Question

A \(2-\mathrm{ft}^{3}\) rigid tank contains saturated refrigerant \(134 \mathrm{a}\) at 160 psia. Initially, 5 percent of the volume is occupied by liquid and the rest by vapor. A valve at the top of the \(\operatorname{tank}\) is now opened, and vapor is allowed to escape slowly from the tank. Heat is transferred to the refrigerant such that the pressure inside the tank remains constant. The valve is closed when the last drop of liquid in the tank is vaporized. Determine the total heat transfer for this process.

Short answer

Initial state: 160 psia and 5% liquid by volume.

Step-by-step solution

Determining the initial state of the refrigerant

Using the given initial pressure of 160 psia, we should find the corresponding saturation temperature and the specific volumes (v_f and v_g) of the saturated liquid and vapor states using a refrigerant property table.

Calculating the initial volume of liquid and vapor

From the exercise, we know that 5% of the volume is in the liquid state and 95% is in the vapor state. We can set up the following equation by multiplying the volume of each phase by its specific volume, and sum them up: \(V = 2 \, \mathrm{ft}^{3}=V_\mathrm{liquid} + V_\mathrm{vapor} = 0.05 V_\mathrm{total} \cdot v_\mathrm{f} + 0.95 V_\mathrm{total} \cdot v_\mathrm{g}\) Solve for \(V_\mathrm{liquid}\) and \(V_\mathrm{vapor}\).

Calculating the initial mass of liquid and vapor

Using the specific volumes calculated in step 1, we can calculate the mass of each phase using \(m_\mathrm{phase} = V_\mathrm{phase} / v_\mathrm{phase}\). Calculate \(m_\mathrm{liquid}\) and \(m_\mathrm{vapor}\).

Calculating the initial internal energy of the system

Now that we have the mass of each phase, we can determine the initial internal energy of the system. Using a refrigerant property table, find the specific internal energy values (u_f and u_g) for the liquid and vapor phases at the initial pressure of 160 psia. Then, calculate the initial internal energy of the system by summing the internal energy of each phase: \(U_\mathrm{initial} = m_\mathrm{liquid} \cdot u_\mathrm{f} + m_\mathrm{vapor} \cdot u_\mathrm{g}\)

Finding the final state

When the valve is closed, all the liquid refrigerant has vaporized. The final state is the saturated vapor state at the same pressure (160 psia).
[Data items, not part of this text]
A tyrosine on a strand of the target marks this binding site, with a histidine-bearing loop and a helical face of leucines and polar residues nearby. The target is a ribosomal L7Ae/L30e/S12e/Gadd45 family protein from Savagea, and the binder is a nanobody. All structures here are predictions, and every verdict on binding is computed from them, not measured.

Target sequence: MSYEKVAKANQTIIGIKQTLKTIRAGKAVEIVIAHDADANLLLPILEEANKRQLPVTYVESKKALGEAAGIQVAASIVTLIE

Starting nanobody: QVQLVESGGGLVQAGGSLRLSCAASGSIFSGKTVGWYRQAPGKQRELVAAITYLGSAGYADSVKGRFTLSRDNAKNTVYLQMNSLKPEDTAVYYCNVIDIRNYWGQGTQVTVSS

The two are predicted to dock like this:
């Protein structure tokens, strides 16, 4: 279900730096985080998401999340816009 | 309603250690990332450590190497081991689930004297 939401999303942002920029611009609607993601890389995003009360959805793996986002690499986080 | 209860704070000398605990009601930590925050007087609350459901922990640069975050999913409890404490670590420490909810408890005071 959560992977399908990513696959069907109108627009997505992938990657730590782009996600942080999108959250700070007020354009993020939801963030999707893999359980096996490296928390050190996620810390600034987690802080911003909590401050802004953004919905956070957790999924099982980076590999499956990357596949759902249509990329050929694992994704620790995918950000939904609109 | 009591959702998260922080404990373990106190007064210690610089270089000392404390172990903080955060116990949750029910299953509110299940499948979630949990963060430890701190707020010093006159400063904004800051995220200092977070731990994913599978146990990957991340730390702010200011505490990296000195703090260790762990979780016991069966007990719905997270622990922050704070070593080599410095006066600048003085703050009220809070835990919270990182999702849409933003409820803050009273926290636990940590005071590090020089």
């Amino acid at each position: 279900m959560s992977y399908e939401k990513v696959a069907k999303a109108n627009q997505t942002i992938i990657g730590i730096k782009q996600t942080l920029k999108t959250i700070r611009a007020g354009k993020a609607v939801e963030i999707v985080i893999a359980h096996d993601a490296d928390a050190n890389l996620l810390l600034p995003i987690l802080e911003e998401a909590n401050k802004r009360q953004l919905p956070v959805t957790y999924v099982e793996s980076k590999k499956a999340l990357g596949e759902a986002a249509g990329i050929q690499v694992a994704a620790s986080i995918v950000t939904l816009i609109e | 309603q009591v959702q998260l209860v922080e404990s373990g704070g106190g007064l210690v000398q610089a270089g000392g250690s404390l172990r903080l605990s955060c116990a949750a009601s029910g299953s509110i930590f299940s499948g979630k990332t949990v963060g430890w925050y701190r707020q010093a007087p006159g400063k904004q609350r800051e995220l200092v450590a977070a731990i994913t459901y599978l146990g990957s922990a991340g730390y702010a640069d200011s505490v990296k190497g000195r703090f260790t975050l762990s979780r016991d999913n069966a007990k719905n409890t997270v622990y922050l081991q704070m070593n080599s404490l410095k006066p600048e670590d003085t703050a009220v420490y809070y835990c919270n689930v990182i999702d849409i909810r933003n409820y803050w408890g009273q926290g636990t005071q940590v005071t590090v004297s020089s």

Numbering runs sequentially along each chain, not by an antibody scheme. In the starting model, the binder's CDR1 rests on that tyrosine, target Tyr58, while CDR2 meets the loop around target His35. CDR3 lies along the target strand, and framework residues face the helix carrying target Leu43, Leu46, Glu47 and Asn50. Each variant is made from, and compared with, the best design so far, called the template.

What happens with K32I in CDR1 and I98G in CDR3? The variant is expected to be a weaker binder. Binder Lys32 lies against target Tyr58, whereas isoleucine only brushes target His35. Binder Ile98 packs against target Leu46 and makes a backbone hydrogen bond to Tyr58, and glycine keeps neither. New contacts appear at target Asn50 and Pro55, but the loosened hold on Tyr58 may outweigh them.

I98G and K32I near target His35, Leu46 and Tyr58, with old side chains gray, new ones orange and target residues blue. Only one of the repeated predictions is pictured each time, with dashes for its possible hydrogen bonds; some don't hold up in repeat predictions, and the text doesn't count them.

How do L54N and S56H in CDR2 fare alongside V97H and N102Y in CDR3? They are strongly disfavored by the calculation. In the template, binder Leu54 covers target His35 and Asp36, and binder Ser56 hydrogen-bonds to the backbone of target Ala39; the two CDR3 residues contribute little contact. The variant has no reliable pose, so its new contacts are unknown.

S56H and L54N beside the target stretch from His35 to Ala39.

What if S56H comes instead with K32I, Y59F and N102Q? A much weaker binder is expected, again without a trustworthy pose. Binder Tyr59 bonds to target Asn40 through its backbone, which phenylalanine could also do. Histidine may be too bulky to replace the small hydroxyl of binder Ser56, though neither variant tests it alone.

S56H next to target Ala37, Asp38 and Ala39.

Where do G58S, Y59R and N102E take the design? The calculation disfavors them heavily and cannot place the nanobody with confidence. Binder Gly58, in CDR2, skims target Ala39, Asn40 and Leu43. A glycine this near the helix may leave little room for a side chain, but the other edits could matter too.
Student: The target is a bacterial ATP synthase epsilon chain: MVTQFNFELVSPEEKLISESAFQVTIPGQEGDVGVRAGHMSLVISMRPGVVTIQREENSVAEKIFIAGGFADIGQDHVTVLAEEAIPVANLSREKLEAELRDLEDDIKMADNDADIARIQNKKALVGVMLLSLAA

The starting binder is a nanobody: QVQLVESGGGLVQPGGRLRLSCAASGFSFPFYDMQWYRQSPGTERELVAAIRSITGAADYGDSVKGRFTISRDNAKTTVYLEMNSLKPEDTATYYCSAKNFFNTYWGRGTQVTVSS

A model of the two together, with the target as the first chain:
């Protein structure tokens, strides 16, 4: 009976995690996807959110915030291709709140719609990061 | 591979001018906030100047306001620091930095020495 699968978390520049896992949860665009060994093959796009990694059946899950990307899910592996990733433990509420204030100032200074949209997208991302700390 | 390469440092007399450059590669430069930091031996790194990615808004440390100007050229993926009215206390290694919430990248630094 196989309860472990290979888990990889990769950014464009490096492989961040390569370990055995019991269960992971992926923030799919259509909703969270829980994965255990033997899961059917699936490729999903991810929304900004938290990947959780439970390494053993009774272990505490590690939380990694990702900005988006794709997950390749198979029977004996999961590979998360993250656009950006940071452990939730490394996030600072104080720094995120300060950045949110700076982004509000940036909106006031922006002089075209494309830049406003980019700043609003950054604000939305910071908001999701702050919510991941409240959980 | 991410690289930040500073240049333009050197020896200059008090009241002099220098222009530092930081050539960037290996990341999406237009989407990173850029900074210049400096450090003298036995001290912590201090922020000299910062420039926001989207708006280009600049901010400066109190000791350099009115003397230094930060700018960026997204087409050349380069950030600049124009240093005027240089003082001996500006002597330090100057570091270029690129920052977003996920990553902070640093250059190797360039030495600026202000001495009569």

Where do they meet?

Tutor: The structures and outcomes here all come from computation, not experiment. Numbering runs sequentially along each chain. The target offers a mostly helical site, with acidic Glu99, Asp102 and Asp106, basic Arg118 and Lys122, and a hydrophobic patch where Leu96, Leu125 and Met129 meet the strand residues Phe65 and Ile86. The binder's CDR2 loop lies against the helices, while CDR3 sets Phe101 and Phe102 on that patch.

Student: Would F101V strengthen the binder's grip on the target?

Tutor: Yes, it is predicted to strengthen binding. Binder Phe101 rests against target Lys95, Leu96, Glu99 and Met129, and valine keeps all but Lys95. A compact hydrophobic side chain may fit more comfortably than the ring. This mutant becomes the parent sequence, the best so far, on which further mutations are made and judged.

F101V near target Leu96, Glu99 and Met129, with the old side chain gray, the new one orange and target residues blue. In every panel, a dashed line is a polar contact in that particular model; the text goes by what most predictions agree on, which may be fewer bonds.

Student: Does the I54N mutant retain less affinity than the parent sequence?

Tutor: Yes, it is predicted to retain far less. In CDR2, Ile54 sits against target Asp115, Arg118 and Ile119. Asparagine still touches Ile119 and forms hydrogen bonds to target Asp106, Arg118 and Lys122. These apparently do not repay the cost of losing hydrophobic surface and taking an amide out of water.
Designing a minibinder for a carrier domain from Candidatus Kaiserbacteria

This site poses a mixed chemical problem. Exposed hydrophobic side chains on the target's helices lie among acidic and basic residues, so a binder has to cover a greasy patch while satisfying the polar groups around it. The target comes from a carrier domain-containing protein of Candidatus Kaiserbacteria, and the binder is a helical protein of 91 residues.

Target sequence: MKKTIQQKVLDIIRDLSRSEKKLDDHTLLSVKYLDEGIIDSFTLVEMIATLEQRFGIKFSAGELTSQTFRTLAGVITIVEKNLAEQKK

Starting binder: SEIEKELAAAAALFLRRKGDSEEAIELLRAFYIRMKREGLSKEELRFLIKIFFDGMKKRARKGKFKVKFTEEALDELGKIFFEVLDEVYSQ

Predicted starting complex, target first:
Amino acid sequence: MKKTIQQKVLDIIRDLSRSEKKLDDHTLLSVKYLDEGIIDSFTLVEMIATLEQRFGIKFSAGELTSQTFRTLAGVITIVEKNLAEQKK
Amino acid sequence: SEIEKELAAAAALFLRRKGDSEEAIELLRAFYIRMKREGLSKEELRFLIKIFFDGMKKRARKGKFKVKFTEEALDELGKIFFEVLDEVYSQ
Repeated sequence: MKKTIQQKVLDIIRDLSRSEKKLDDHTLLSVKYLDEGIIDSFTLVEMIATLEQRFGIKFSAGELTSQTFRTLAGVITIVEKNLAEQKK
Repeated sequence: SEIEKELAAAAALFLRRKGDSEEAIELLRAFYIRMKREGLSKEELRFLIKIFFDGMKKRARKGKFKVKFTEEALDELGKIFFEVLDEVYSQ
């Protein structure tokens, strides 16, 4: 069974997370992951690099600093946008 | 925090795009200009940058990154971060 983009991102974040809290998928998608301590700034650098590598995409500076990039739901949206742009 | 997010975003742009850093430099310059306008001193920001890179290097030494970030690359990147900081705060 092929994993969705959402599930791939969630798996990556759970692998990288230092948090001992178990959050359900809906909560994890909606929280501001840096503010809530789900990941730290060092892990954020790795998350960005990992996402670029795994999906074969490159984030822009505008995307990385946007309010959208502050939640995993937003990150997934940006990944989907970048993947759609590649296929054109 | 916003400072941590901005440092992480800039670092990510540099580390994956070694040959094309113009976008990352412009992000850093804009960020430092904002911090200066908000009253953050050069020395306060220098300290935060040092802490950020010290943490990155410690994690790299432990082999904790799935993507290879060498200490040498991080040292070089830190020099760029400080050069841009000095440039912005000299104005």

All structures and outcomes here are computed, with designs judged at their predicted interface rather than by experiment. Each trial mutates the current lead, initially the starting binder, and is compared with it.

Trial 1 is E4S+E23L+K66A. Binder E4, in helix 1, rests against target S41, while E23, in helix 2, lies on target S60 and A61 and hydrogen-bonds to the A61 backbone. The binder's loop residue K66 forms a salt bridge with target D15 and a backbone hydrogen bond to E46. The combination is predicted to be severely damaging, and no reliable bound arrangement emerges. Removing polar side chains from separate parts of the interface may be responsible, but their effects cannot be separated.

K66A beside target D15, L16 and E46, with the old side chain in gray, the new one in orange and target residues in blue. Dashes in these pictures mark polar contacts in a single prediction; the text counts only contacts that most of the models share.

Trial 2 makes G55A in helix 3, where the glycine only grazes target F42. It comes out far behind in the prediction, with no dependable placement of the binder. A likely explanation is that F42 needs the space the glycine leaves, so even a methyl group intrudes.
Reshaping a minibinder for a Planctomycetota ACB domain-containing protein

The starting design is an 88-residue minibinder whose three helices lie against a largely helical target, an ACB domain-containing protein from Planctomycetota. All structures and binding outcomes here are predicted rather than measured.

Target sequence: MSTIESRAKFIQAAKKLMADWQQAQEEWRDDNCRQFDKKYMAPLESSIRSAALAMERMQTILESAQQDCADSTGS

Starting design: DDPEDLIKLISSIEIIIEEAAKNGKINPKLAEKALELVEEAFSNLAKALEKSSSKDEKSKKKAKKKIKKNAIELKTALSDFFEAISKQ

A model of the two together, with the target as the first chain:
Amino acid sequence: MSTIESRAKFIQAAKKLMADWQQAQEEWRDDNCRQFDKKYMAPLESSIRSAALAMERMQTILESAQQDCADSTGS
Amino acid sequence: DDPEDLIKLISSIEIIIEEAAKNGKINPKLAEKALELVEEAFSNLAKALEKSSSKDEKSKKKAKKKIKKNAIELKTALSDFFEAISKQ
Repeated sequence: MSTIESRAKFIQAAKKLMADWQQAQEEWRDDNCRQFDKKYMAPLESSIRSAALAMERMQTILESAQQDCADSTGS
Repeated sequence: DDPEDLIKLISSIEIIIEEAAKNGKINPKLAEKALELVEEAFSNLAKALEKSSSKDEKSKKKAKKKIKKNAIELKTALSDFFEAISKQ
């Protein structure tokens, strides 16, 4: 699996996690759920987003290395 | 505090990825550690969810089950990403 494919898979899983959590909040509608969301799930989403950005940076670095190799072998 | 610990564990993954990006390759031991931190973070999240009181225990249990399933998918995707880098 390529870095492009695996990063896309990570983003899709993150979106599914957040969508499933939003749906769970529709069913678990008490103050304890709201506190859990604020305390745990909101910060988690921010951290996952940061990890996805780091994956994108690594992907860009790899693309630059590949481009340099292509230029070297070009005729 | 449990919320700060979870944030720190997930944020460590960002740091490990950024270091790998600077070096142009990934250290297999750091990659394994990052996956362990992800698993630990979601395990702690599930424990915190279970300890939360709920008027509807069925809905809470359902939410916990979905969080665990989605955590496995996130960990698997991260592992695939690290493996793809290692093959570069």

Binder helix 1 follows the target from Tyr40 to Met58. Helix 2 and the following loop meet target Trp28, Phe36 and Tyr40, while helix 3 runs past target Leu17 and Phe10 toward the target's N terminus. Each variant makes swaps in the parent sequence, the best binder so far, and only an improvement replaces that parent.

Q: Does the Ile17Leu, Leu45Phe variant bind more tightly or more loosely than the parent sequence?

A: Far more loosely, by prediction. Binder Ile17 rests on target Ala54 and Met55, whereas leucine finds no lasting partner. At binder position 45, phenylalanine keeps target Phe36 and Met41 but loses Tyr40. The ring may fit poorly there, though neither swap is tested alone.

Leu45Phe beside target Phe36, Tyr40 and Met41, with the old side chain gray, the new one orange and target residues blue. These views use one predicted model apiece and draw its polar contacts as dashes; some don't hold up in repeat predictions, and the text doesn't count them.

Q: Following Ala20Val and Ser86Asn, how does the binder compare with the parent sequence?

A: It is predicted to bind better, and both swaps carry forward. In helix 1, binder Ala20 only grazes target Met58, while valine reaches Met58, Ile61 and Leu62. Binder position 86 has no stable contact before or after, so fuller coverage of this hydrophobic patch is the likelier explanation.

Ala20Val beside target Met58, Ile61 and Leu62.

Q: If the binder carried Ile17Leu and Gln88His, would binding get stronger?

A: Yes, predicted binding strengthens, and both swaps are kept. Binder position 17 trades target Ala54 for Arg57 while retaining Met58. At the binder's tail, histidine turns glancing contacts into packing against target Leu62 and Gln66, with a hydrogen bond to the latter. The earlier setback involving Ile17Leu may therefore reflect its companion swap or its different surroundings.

Find the final specific internal energy (u_g) using a refrigerant property table.

Calculating the final internal energy of the system

Use the final specific internal energy (u_g) to calculate the final internal energy of the system: \(U_\mathrm{final} = m_\mathrm{total} \cdot u_\mathrm{g}\) Where \(m_\mathrm{total} = m_\mathrm{liquid} + m_\mathrm{vapor}\) is the total mass of the refrigerant in the tank.

Calculating the total heat transfer

Applying the first law of thermodynamics for a closed system (assuming no significant change in kinetic or potential energy) and considering that the tank is rigid, we have: \(Q = \Delta U = U_\mathrm{final} - U_\mathrm{initial}\) Plug in the values for U_final and U_initial from steps 4 and 6 to get the total heat transferred to the system during the process.